» WHAT YOU NEED TO DO: From the line containing "Q: What happens" through the last line of the records below, output every line exactly, both ends included, except the pictures.
━━━
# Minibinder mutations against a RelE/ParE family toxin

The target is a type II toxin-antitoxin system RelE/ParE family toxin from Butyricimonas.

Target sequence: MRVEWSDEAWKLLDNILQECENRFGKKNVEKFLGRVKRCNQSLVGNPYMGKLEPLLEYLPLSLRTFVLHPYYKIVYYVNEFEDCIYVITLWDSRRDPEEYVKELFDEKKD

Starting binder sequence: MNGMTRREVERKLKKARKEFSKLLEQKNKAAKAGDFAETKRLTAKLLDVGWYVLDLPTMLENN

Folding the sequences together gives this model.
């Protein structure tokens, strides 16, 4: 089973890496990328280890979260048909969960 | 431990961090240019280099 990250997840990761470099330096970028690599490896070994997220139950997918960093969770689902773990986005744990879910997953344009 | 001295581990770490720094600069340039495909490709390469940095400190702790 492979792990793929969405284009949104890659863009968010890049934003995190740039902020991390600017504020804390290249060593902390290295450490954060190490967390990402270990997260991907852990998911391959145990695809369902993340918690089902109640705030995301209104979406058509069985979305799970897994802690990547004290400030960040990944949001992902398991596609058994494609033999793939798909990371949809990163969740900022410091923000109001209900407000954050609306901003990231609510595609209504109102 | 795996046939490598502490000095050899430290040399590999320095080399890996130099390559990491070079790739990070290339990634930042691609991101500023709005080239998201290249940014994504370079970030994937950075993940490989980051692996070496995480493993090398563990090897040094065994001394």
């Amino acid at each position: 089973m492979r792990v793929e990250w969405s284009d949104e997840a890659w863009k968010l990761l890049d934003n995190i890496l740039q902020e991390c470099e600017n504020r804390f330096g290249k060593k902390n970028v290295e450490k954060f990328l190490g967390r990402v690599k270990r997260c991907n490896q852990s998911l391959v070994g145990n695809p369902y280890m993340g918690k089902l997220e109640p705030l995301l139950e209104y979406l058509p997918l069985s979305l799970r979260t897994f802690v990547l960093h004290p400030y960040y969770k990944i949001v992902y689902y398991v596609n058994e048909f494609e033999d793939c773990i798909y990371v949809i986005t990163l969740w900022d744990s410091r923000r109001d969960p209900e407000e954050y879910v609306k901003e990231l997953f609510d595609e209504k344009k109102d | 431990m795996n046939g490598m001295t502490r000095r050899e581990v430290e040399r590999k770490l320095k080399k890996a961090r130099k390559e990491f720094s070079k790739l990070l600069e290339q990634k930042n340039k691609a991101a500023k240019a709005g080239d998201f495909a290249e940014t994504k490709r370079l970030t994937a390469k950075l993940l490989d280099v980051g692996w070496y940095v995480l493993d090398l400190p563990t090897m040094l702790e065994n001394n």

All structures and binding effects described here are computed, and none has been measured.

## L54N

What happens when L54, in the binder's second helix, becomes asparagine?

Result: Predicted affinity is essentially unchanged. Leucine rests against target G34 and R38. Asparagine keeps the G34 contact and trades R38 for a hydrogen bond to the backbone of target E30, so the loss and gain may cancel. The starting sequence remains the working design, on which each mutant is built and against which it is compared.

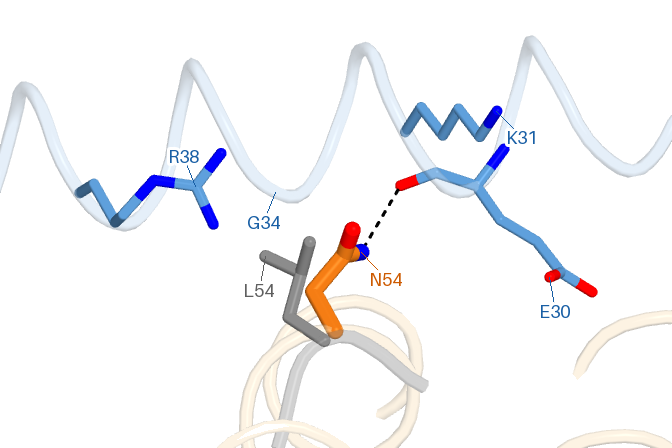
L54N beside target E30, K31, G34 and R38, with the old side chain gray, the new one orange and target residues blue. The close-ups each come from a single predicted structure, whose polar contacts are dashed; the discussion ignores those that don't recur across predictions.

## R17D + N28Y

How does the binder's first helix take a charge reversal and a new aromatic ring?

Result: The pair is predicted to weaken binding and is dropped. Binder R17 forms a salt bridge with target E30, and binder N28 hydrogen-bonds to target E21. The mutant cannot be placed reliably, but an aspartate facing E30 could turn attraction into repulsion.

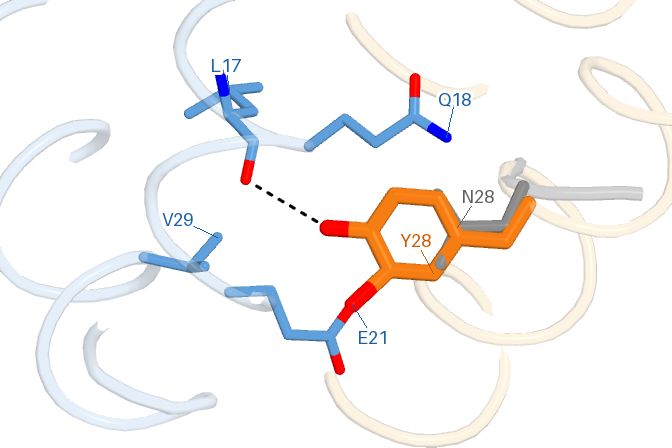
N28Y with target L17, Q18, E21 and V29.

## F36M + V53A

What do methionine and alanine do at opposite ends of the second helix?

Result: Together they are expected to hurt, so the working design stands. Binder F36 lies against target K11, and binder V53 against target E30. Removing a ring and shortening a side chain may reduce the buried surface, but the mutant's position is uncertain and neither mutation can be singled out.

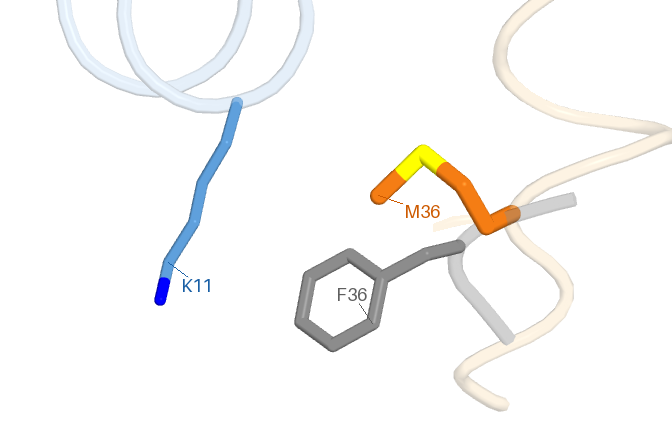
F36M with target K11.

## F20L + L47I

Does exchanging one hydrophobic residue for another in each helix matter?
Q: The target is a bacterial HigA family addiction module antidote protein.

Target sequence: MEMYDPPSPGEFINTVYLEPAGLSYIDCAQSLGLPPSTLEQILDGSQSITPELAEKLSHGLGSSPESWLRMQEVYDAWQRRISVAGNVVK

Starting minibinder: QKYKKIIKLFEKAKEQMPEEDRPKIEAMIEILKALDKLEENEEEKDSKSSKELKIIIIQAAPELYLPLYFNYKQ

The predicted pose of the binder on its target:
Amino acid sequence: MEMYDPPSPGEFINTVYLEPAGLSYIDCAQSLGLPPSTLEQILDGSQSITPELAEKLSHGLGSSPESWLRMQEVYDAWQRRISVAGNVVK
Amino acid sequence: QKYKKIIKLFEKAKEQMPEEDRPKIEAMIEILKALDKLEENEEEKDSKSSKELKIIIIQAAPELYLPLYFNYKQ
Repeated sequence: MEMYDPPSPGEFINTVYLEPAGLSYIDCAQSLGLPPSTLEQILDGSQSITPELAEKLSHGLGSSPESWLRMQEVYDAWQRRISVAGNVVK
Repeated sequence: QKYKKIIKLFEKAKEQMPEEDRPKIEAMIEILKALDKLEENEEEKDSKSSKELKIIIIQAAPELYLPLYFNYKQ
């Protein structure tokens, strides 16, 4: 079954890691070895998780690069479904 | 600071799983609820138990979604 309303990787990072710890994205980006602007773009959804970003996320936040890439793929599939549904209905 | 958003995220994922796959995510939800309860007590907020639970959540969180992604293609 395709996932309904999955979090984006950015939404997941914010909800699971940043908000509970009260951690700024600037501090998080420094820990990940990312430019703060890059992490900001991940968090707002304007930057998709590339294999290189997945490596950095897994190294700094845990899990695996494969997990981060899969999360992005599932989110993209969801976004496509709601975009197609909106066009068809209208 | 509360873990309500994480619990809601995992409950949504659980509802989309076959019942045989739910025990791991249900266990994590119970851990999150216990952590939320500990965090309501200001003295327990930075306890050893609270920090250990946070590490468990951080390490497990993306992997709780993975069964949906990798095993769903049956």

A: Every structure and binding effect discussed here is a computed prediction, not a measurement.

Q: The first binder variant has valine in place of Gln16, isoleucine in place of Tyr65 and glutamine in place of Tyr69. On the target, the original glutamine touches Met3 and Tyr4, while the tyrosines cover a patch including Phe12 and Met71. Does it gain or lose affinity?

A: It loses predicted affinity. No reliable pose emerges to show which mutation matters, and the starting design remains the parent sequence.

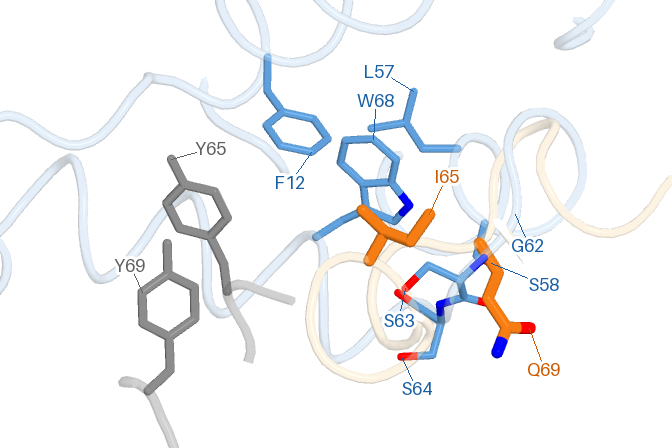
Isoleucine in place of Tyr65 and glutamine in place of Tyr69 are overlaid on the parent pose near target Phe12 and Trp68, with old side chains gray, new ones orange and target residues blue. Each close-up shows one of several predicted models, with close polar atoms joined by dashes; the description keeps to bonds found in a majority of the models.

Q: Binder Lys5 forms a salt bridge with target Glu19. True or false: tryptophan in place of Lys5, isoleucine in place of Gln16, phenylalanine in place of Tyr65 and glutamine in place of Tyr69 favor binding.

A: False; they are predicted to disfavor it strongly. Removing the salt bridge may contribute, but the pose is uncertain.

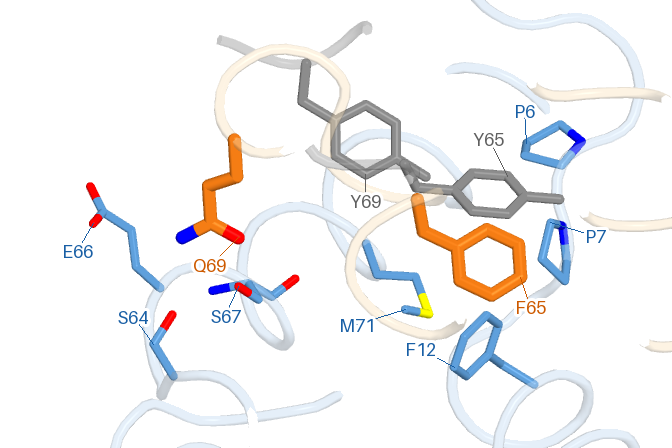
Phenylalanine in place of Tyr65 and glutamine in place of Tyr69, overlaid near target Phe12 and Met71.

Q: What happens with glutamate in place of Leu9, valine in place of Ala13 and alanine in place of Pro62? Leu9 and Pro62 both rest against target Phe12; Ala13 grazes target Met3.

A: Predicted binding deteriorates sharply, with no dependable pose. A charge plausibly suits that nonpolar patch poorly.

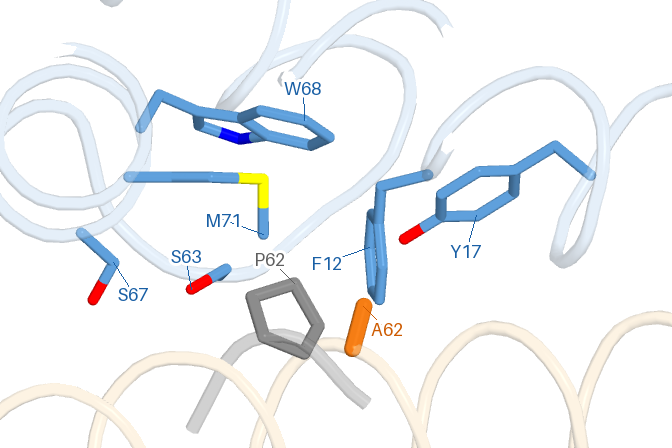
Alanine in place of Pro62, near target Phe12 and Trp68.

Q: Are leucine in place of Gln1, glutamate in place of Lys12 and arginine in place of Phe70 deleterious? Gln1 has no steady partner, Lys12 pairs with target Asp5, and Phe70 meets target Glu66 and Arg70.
━━━
» RESPONSE AREA:
Q: What happens with glutamate in place of Leu9, valine in place of Ala13 and alanine in place of Pro62? Leu9 and Pro62 both rest against target Phe12; Ala13 grazes target Met3.

A: Predicted binding deteriorates sharply, with no dependable pose. A charge plausibly suits that nonpolar patch poorly.

Alanine in place of Pro62, near target Phe12 and Trp68.

Q: Are leucine in place of Gln1, glutamate in place of Lys12 and arginine in place of Phe70 deleterious? Gln1 has no steady partner, Lys12 pairs with target Asp5, and Phe70 meets target Glu66 and Arg70.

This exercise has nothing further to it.